Once the pictures are set aside, repeat all of the data below exactly.

Top of EXTRACTED MATERIAL

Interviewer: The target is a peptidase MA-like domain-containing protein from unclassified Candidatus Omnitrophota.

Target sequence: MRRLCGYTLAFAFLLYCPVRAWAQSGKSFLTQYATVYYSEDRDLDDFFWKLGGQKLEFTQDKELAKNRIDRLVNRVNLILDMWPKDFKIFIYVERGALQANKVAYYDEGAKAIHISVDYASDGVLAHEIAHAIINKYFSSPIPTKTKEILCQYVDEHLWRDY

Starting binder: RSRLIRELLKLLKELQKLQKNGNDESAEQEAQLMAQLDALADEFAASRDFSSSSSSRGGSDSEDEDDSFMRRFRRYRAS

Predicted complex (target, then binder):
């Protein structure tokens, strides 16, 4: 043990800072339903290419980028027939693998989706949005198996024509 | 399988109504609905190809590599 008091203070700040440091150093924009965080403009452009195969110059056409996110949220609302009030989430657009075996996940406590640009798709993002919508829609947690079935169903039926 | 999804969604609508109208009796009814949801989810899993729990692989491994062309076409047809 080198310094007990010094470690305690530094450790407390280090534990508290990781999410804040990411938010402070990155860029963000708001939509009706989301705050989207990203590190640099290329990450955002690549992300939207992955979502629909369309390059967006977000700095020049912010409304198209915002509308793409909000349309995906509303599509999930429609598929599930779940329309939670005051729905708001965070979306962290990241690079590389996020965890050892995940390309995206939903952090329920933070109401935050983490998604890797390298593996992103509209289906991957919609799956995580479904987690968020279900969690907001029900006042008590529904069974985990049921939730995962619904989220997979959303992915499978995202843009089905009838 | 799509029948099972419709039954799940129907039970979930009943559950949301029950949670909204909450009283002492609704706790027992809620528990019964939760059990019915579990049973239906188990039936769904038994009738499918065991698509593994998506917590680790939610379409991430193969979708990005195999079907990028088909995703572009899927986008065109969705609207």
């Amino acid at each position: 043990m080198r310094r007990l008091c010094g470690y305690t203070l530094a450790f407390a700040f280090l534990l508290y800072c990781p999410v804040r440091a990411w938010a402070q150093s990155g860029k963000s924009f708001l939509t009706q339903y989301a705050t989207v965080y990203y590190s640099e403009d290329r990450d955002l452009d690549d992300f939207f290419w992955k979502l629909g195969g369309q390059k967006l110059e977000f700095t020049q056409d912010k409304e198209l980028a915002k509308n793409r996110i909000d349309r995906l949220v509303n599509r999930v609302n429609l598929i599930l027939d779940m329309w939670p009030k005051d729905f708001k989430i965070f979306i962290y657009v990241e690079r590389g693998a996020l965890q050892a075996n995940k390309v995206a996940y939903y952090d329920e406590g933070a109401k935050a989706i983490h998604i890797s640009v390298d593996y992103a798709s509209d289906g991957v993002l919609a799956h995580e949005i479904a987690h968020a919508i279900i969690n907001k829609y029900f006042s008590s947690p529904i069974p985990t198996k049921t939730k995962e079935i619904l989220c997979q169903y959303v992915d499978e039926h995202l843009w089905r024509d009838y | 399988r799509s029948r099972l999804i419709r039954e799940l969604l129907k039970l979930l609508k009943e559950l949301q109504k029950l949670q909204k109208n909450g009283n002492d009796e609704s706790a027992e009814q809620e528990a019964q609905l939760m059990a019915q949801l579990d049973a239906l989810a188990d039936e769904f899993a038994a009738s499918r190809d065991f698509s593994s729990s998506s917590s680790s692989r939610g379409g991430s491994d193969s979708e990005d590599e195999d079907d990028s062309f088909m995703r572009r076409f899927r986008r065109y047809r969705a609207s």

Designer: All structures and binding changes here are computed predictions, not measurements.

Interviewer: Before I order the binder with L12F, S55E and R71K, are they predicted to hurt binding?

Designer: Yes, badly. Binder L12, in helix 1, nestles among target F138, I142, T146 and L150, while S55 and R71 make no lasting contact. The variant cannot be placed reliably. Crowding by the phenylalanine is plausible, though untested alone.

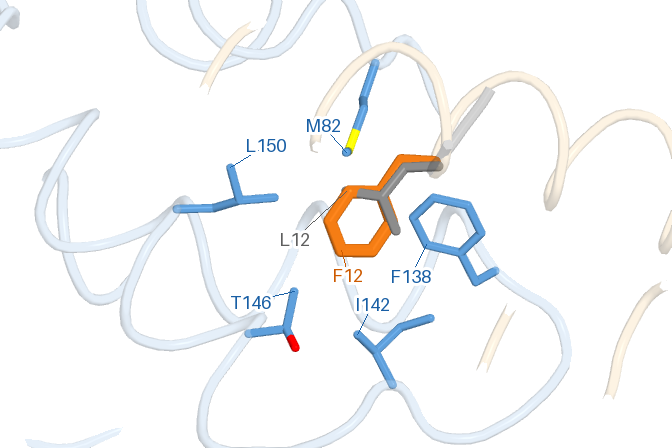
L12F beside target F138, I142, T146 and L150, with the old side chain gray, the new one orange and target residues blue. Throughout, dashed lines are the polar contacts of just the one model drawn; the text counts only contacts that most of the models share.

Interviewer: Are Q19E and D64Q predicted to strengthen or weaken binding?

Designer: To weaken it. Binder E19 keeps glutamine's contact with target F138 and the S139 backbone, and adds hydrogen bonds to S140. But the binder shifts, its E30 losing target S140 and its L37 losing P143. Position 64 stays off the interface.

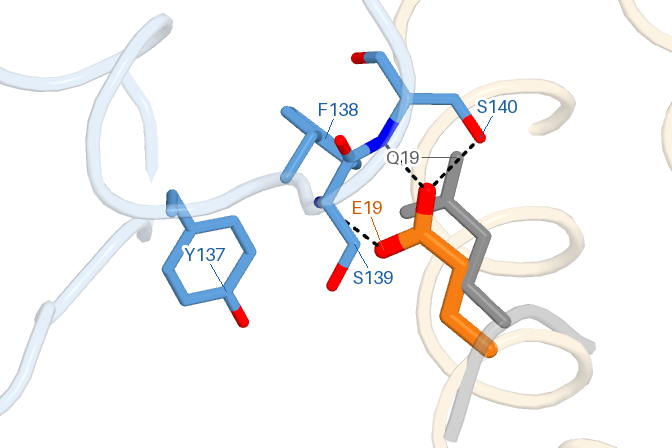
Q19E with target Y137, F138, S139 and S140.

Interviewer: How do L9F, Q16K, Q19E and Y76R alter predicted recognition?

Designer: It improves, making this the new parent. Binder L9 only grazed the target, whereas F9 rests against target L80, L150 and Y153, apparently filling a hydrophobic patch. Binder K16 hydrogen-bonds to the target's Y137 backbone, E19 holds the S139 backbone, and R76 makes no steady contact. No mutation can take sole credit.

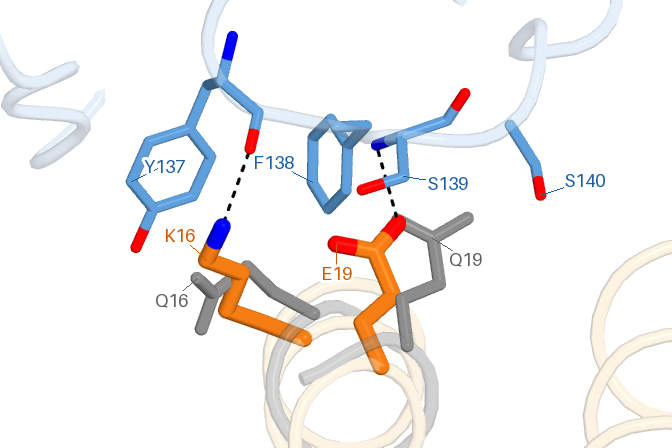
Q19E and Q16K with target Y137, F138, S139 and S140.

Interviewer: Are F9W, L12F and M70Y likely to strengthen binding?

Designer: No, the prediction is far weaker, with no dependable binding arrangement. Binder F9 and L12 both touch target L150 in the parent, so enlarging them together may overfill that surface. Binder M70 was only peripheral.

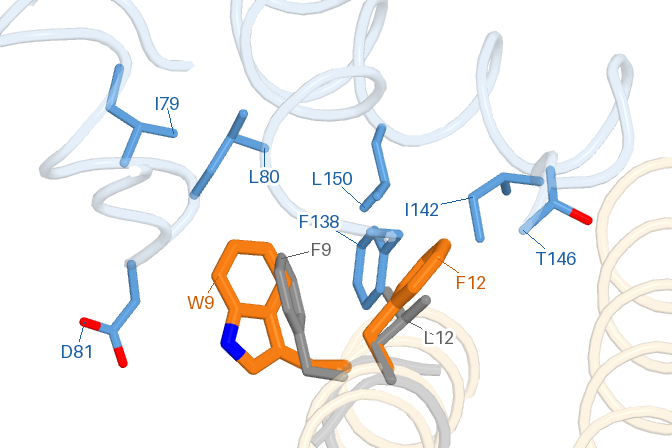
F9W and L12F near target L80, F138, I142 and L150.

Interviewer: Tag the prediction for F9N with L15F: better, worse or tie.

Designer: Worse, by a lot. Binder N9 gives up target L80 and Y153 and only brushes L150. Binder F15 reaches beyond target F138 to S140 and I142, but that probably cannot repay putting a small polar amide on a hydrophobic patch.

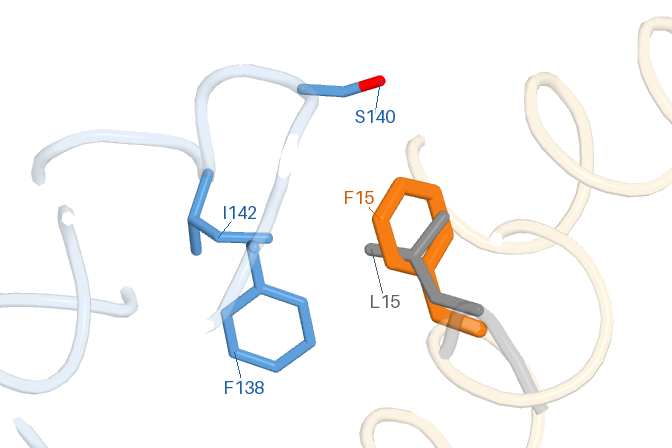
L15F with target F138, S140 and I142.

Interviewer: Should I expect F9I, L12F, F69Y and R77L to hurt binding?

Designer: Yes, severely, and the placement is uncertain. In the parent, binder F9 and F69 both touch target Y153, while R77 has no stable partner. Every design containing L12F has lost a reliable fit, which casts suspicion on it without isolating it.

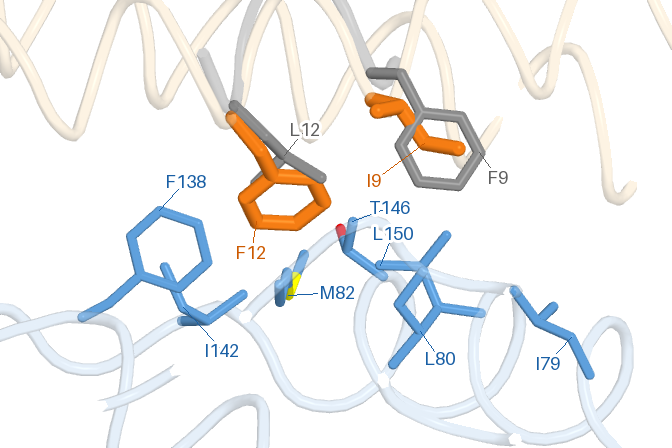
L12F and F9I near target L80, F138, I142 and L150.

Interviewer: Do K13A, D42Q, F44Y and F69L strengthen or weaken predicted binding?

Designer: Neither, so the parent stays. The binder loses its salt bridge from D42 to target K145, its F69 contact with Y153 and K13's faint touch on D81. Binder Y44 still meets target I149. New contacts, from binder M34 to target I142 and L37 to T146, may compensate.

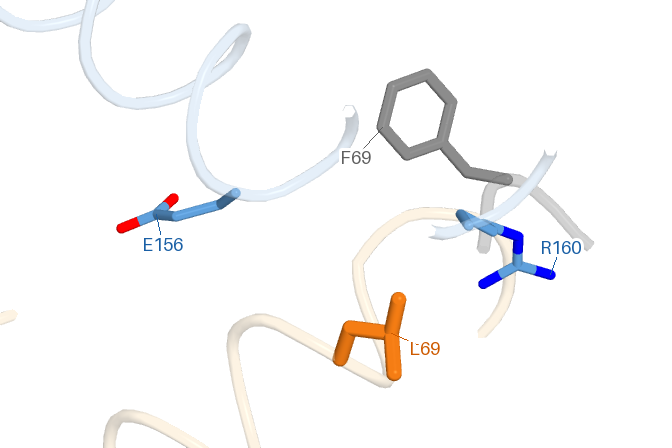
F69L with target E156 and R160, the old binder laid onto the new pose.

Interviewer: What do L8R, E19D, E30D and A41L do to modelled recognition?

Bottom of EXTRACTED MATERIAL

OUTPUT BELOW:
Interviewer: The target is a peptidase MA-like domain-containing protein from unclassified Candidatus Omnitrophota.

Target sequence: MRRLCGYTLAFAFLLYCPVRAWAQSGKSFLTQYATVYYSEDRDLDDFFWKLGGQKLEFTQDKELAKNRIDRLVNRVNLILDMWPKDFKIFIYVERGALQANKVAYYDEGAKAIHISVDYASDGVLAHEIAHAIINKYFSSPIPTKTKEILCQYVDEHLWRDY

Starting binder: RSRLIRELLKLLKELQKLQKNGNDESAEQEAQLMAQLDALADEFAASRDFSSSSSSRGGSDSEDEDDSFMRRFRRYRAS

Predicted complex (target, then binder):
């Protein structure tokens, strides 16, 4: 043990800072339903290419980028027939693998989706949005198996024509 | 399988109504609905190809590599 008091203070700040440091150093924009965080403009452009195969110059056409996110949220609302009030989430657009075996996940406590640009798709993002919508829609947690079935169903039926 | 999804969604609508109208009796009814949801989810899993729990692989491994062309076409047809 080198310094007990010094470690305690530094450790407390280090534990508290990781999410804040990411938010402070990155860029963000708001939509009706989301705050989207990203590190640099290329990450955002690549992300939207992955979502629909369309390059967006977000700095020049912010409304198209915002509308793409909000349309995906509303599509999930429609598929599930779940329309939670005051729905708001965070979306962290990241690079590389996020965890050892995940390309995206939903952090329920933070109401935050983490998604890797390298593996992103509209289906991957919609799956995580479904987690968020279900969690907001029900006042008590529904069974985990049921939730995962619904989220997979959303992915499978995202843009089905009838 | 799509029948099972419709039954799940129907039970979930009943559950949301029950949670909204909450009283002492609704706790027992809620528990019964939760059990019915579990049973239906188990039936769904038994009738499918065991698509593994998506917590680790939610379409991430193969979708990005195999079907990028088909995703572009899927986008065109969705609207």
């Amino acid at each position: 043990m080198r310094r007990l008091c010094g470690y305690t203070l530094a450790f407390a700040f280090l534990l508290y800072c990781p999410v804040r440091a990411w938010a402070q150093s990155g860029k963000s924009f708001l939509t009706q339903y989301a705050t989207v965080y990203y590190s640099e403009d290329r990450d955002l452009d690549d992300f939207f290419w992955k979502l629909g195969g369309q390059k967006l110059e977000f700095t020049q056409d912010k409304e198209l980028a915002k509308n793409r996110i909000d349309r995906l949220v509303n599509r999930v609302n429609l598929i599930l027939d779940m329309w939670p009030k005051d729905f708001k989430i965070f979306i962290y657009v990241e690079r590389g693998a996020l965890q050892a075996n995940k390309v995206a996940y939903y952090d329920e406590g933070a109401k935050a989706i983490h998604i890797s640009v390298d593996y992103a798709s509209d289906g991957v993002l919609a799956h995580e949005i479904a987690h968020a919508i279900i969690n907001k829609y029900f006042s008590s947690p529904i069974p985990t198996k049921t939730k995962e079935i619904l989220c997979q169903y959303v992915d499978e039926h995202l843009w089905r024509d009838y | 399988r799509s029948r099972l999804i419709r039954e799940l969604l129907k039970l979930l609508k009943e559950l949301q109504k029950l949670q909204k109208n909450g009283n002492d009796e609704s706790a027992e009814q809620e528990a019964q609905l939760m059990a019915q949801l579990d049973a239906l989810a188990d039936e769904f899993a038994a009738s499918r190809d065991f698509s593994s729990s998506s917590s680790s692989r939610g379409g991430s491994d193969s979708e990005d590599e195999d079907d990028s062309f088909m995703r572009r076409f899927r986008r065109y047809r969705a609207s």

Designer: All structures and binding changes here are computed predictions, not measurements.

Interviewer: Before I order the binder with L12F, S55E and R71K, are they predicted to hurt binding?

Designer: Yes, badly. Binder L12, in helix 1, nestles among target F138, I142, T146 and L150, while S55 and R71 make no lasting contact. The variant cannot be placed reliably. Crowding by the phenylalanine is plausible, though untested alone.

L12F beside target F138, I142, T146 and L150, with the old side chain gray, the new one orange and target residues blue. Throughout, dashed lines are the polar contacts of just the one model drawn; the text counts only contacts that most of the models share.

Interviewer: Are Q19E and D64Q predicted to strengthen or weaken binding?

Designer: To weaken it. Binder E19 keeps glutamine's contact with target F138 and the S139 backbone, and adds hydrogen bonds to S140. But the binder shifts, its E30 losing target S140 and its L37 losing P143. Position 64 stays off the interface.

Q19E with target Y137, F138, S139 and S140.

Interviewer: How do L9F, Q16K, Q19E and Y76R alter predicted recognition?

Designer: It improves, making this the new parent. Binder L9 only grazed the target, whereas F9 rests against target L80, L150 and Y153, apparently filling a hydrophobic patch. Binder K16 hydrogen-bonds to the target's Y137 backbone, E19 holds the S139 backbone, and R76 makes no steady contact. No mutation can take sole credit.

Q19E and Q16K with target Y137, F138, S139 and S140.

Interviewer: Are F9W, L12F and M70Y likely to strengthen binding?

Designer: No, the prediction is far weaker, with no dependable binding arrangement. Binder F9 and L12 both touch target L150 in the parent, so enlarging them together may overfill that surface. Binder M70 was only peripheral.

F9W and L12F near target L80, F138, I142 and L150.

Interviewer: Tag the prediction for F9N with L15F: better, worse or tie.

Designer: Worse, by a lot. Binder N9 gives up target L80 and Y153 and only brushes L150. Binder F15 reaches beyond target F138 to S140 and I142, but that probably cannot repay putting a small polar amide on a hydrophobic patch.

L15F with target F138, S140 and I142.

Interviewer: Should I expect F9I, L12F, F69Y and R77L to hurt binding?

Designer: Yes, severely, and the placement is uncertain. In the parent, binder F9 and F69 both touch target Y153, while R77 has no stable partner. Every design containing L12F has lost a reliable fit, which casts suspicion on it without isolating it.

L12F and F9I near target L80, F138, I142 and L150.

Interviewer: Do K13A, D42Q, F44Y and F69L strengthen or weaken predicted binding?

Designer: Neither, so the parent stays. The binder loses its salt bridge from D42 to target K145, its F69 contact with Y153 and K13's faint touch on D81. Binder Y44 still meets target I149. New contacts, from binder M34 to target I142 and L37 to T146, may compensate.

F69L with target E156 and R160, the old binder laid onto the new pose.

Interviewer: What do L8R, E19D, E30D and A41L do to modelled recognition?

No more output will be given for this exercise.